_Required work_:
The entire listing below needs to be transcribed word for word.

Segment Open

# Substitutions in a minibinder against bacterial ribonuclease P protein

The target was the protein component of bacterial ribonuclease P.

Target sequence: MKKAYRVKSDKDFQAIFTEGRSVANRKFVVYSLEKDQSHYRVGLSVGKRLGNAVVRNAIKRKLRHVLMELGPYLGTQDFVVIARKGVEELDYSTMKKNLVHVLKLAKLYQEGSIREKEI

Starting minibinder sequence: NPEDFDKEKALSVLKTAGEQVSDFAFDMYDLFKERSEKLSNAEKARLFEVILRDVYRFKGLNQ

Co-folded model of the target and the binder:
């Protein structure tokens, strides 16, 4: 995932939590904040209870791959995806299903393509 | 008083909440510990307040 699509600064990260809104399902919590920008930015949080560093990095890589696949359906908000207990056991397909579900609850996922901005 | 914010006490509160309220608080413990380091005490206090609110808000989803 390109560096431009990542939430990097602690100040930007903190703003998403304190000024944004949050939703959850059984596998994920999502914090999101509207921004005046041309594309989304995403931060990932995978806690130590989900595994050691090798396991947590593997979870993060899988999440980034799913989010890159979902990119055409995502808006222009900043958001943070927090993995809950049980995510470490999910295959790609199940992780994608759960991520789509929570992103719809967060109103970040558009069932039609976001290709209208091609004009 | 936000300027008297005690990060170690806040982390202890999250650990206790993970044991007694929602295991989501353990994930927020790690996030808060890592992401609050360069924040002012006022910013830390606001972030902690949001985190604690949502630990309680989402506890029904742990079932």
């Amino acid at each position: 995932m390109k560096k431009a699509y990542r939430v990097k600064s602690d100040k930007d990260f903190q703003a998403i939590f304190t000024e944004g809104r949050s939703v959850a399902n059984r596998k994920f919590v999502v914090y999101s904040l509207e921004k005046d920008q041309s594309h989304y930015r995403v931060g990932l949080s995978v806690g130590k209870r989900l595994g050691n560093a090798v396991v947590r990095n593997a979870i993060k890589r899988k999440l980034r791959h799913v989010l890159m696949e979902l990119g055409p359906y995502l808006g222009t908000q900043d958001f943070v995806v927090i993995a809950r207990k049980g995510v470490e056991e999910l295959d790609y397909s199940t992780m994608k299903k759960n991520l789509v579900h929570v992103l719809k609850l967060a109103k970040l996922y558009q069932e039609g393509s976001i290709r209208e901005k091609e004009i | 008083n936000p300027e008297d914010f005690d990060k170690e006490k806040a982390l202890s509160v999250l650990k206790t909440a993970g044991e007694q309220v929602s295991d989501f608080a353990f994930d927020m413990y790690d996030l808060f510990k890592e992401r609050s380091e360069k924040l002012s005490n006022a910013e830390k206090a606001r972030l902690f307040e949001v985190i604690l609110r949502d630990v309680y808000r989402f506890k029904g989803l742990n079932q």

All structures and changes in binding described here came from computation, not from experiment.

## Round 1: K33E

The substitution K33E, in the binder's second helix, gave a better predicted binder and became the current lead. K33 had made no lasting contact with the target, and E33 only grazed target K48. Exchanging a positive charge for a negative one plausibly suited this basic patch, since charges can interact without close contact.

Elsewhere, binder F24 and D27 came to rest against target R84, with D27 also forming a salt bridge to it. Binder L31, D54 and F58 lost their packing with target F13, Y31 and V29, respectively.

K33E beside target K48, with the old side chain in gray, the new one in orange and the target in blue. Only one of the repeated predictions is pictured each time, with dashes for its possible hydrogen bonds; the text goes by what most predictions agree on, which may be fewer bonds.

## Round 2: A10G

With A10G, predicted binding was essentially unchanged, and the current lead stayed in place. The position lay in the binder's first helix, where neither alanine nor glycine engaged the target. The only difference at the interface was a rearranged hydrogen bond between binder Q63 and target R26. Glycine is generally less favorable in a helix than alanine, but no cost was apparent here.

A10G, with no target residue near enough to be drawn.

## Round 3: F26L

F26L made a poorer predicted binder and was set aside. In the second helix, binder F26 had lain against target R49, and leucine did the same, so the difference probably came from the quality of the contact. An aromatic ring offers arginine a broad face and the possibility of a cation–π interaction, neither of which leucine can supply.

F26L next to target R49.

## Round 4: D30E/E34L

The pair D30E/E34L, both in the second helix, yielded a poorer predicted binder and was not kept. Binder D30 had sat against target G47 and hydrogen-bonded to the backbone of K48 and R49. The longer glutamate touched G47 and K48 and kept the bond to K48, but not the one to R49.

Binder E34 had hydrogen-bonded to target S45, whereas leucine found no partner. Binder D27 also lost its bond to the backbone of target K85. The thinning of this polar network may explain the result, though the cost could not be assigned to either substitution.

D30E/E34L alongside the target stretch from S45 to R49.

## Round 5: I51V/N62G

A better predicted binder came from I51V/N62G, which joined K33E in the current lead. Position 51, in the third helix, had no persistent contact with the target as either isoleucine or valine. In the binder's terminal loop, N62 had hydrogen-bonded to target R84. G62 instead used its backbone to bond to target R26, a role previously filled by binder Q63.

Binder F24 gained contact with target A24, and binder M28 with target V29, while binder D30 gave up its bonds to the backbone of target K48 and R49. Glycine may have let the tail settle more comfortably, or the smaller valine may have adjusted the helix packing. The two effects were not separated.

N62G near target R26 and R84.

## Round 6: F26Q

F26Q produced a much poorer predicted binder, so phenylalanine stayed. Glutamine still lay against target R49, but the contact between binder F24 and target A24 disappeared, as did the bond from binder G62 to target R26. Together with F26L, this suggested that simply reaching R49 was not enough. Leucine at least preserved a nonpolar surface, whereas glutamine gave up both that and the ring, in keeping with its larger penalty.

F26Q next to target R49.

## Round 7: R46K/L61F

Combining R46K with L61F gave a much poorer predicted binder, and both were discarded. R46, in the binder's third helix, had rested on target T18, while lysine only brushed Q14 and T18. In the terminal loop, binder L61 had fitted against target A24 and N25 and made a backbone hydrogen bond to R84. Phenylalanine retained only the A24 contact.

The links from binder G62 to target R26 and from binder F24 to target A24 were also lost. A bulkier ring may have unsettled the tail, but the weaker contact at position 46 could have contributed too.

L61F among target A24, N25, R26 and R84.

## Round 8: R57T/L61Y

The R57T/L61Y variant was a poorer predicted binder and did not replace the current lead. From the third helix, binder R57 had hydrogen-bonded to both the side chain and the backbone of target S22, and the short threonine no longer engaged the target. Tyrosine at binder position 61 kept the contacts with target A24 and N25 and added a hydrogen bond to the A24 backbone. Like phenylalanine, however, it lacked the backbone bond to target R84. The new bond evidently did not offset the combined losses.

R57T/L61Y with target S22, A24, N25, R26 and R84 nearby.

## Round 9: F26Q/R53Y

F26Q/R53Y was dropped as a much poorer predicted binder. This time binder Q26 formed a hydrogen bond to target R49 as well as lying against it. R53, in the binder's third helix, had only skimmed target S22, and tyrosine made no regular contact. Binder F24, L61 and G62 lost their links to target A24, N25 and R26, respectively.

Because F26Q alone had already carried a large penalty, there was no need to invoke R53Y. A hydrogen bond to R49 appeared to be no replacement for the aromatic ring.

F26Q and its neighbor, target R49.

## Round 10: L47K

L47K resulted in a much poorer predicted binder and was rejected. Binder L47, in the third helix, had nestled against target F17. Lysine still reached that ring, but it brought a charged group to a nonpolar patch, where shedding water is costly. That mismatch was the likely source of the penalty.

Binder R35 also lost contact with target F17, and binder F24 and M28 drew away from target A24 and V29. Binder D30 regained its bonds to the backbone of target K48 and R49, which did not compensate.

Segment Closed

_Exercise result_:
# Substitutions in a minibinder against bacterial ribonuclease P protein

The target was the protein component of bacterial ribonuclease P.

Target sequence: MKKAYRVKSDKDFQAIFTEGRSVANRKFVVYSLEKDQSHYRVGLSVGKRLGNAVVRNAIKRKLRHVLMELGPYLGTQDFVVIARKGVEELDYSTMKKNLVHVLKLAKLYQEGSIREKEI

Starting minibinder sequence: NPEDFDKEKALSVLKTAGEQVSDFAFDMYDLFKERSEKLSNAEKARLFEVILRDVYRFKGLNQ

Co-folded model of the target and the binder:
């Protein structure tokens, strides 16, 4: 995932939590904040209870791959995806299903393509 | 008083909440510990307040 699509600064990260809104399902919590920008930015949080560093990095890589696949359906908000207990056991397909579900609850996922901005 | 914010006490509160309220608080413990380091005490206090609110808000989803 390109560096431009990542939430990097602690100040930007903190703003998403304190000024944004949050939703959850059984596998994920999502914090999101509207921004005046041309594309989304995403931060990932995978806690130590989900595994050691090798396991947590593997979870993060899988999440980034799913989010890159979902990119055409995502808006222009900043958001943070927090993995809950049980995510470490999910295959790609199940992780994608759960991520789509929570992103719809967060109103970040558009069932039609976001290709209208091609004009 | 936000300027008297005690990060170690806040982390202890999250650990206790993970044991007694929602295991989501353990994930927020790690996030808060890592992401609050360069924040002012006022910013830390606001972030902690949001985190604690949502630990309680989402506890029904742990079932």
């Amino acid at each position: 995932m390109k560096k431009a699509y990542r939430v990097k600064s602690d100040k930007d990260f903190q703003a998403i939590f304190t000024e944004g809104r949050s939703v959850a399902n059984r596998k994920f919590v999502v914090y999101s904040l509207e921004k005046d920008q041309s594309h989304y930015r995403v931060g990932l949080s995978v806690g130590k209870r989900l595994g050691n560093a090798v396991v947590r990095n593997a979870i993060k890589r899988k999440l980034r791959h799913v989010l890159m696949e979902l990119g055409p359906y995502l808006g222009t908000q900043d958001f943070v995806v927090i993995a809950r207990k049980g995510v470490e056991e999910l295959d790609y397909s199940t992780m994608k299903k759960n991520l789509v579900h929570v992103l719809k609850l967060a109103k970040l996922y558009q069932e039609g393509s976001i290709r209208e901005k091609e004009i | 008083n936000p300027e008297d914010f005690d990060k170690e006490k806040a982390l202890s509160v999250l650990k206790t909440a993970g044991e007694q309220v929602s295991d989501f608080a353990f994930d927020m413990y790690d996030l808060f510990k890592e992401r609050s380091e360069k924040l002012s005490n006022a910013e830390k206090a606001r972030l902690f307040e949001v985190i604690l609110r949502d630990v309680y808000r989402f506890k029904g989803l742990n079932q």

All structures and changes in binding described here came from computation, not from experiment.

## Round 1: K33E

The substitution K33E, in the binder's second helix, gave a better predicted binder and became the current lead. K33 had made no lasting contact with the target, and E33 only grazed target K48. Exchanging a positive charge for a negative one plausibly suited this basic patch, since charges can interact without close contact.

Elsewhere, binder F24 and D27 came to rest against target R84, with D27 also forming a salt bridge to it. Binder L31, D54 and F58 lost their packing with target F13, Y31 and V29, respectively.

K33E beside target K48, with the old side chain in gray, the new one in orange and the target in blue. Only one of the repeated predictions is pictured each time, with dashes for its possible hydrogen bonds; the text goes by what most predictions agree on, which may be fewer bonds.

## Round 2: A10G

With A10G, predicted binding was essentially unchanged, and the current lead stayed in place. The position lay in the binder's first helix, where neither alanine nor glycine engaged the target. The only difference at the interface was a rearranged hydrogen bond between binder Q63 and target R26. Glycine is generally less favorable in a helix than alanine, but no cost was apparent here.

A10G, with no target residue near enough to be drawn.

## Round 3: F26L

F26L made a poorer predicted binder and was set aside. In the second helix, binder F26 had lain against target R49, and leucine did the same, so the difference probably came from the quality of the contact. An aromatic ring offers arginine a broad face and the possibility of a cation–π interaction, neither of which leucine can supply.

F26L next to target R49.

## Round 4: D30E/E34L

The pair D30E/E34L, both in the second helix, yielded a poorer predicted binder and was not kept. Binder D30 had sat against target G47 and hydrogen-bonded to the backbone of K48 and R49. The longer glutamate touched G47 and K48 and kept the bond to K48, but not the one to R49.

Binder E34 had hydrogen-bonded to target S45, whereas leucine found no partner. Binder D27 also lost its bond to the backbone of target K85. The thinning of this polar network may explain the result, though the cost could not be assigned to either substitution.

D30E/E34L alongside the target stretch from S45 to R49.

## Round 5: I51V/N62G

A better predicted binder came from I51V/N62G, which joined K33E in the current lead. Position 51, in the third helix, had no persistent contact with the target as either isoleucine or valine. In the binder's terminal loop, N62 had hydrogen-bonded to target R84. G62 instead used its backbone to bond to target R26, a role previously filled by binder Q63.

Binder F24 gained contact with target A24, and binder M28 with target V29, while binder D30 gave up its bonds to the backbone of target K48 and R49. Glycine may have let the tail settle more comfortably, or the smaller valine may have adjusted the helix packing. The two effects were not separated.

N62G near target R26 and R84.

## Round 6: F26Q

F26Q produced a much poorer predicted binder, so phenylalanine stayed. Glutamine still lay against target R49, but the contact between binder F24 and target A24 disappeared, as did the bond from binder G62 to target R26. Together with F26L, this suggested that simply reaching R49 was not enough. Leucine at least preserved a nonpolar surface, whereas glutamine gave up both that and the ring, in keeping with its larger penalty.

F26Q next to target R49.

## Round 7: R46K/L61F

Combining R46K with L61F gave a much poorer predicted binder, and both were discarded. R46, in the binder's third helix, had rested on target T18, while lysine only brushed Q14 and T18. In the terminal loop, binder L61 had fitted against target A24 and N25 and made a backbone hydrogen bond to R84. Phenylalanine retained only the A24 contact.

The links from binder G62 to target R26 and from binder F24 to target A24 were also lost. A bulkier ring may have unsettled the tail, but the weaker contact at position 46 could have contributed too.

L61F among target A24, N25, R26 and R84.

## Round 8: R57T/L61Y

The R57T/L61Y variant was a poorer predicted binder and did not replace the current lead. From the third helix, binder R57 had hydrogen-bonded to both the side chain and the backbone of target S22, and the short threonine no longer engaged the target. Tyrosine at binder position 61 kept the contacts with target A24 and N25 and added a hydrogen bond to the A24 backbone. Like phenylalanine, however, it lacked the backbone bond to target R84. The new bond evidently did not offset the combined losses.

R57T/L61Y with target S22, A24, N25, R26 and R84 nearby.

## Round 9: F26Q/R53Y

F26Q/R53Y was dropped as a much poorer predicted binder. This time binder Q26 formed a hydrogen bond to target R49 as well as lying against it. R53, in the binder's third helix, had only skimmed target S22, and tyrosine made no regular contact. Binder F24, L61 and G62 lost their links to target A24, N25 and R26, respectively.

Because F26Q alone had already carried a large penalty, there was no need to invoke R53Y. A hydrogen bond to R49 appeared to be no replacement for the aromatic ring.

F26Q and its neighbor, target R49.

## Round 10: L47K

L47K resulted in a much poorer predicted binder and was rejected. Binder L47, in the third helix, had nestled against target F17. Lysine still reached that ring, but it brought a charged group to a nonpolar patch, where shedding water is costly. That mismatch was the likely source of the penalty.

Binder R35 also lost contact with target F17, and binder F24 and M28 drew away from target A24 and V29. Binder D30 regained its bonds to the backbone of target K48 and R49, which did not compensate.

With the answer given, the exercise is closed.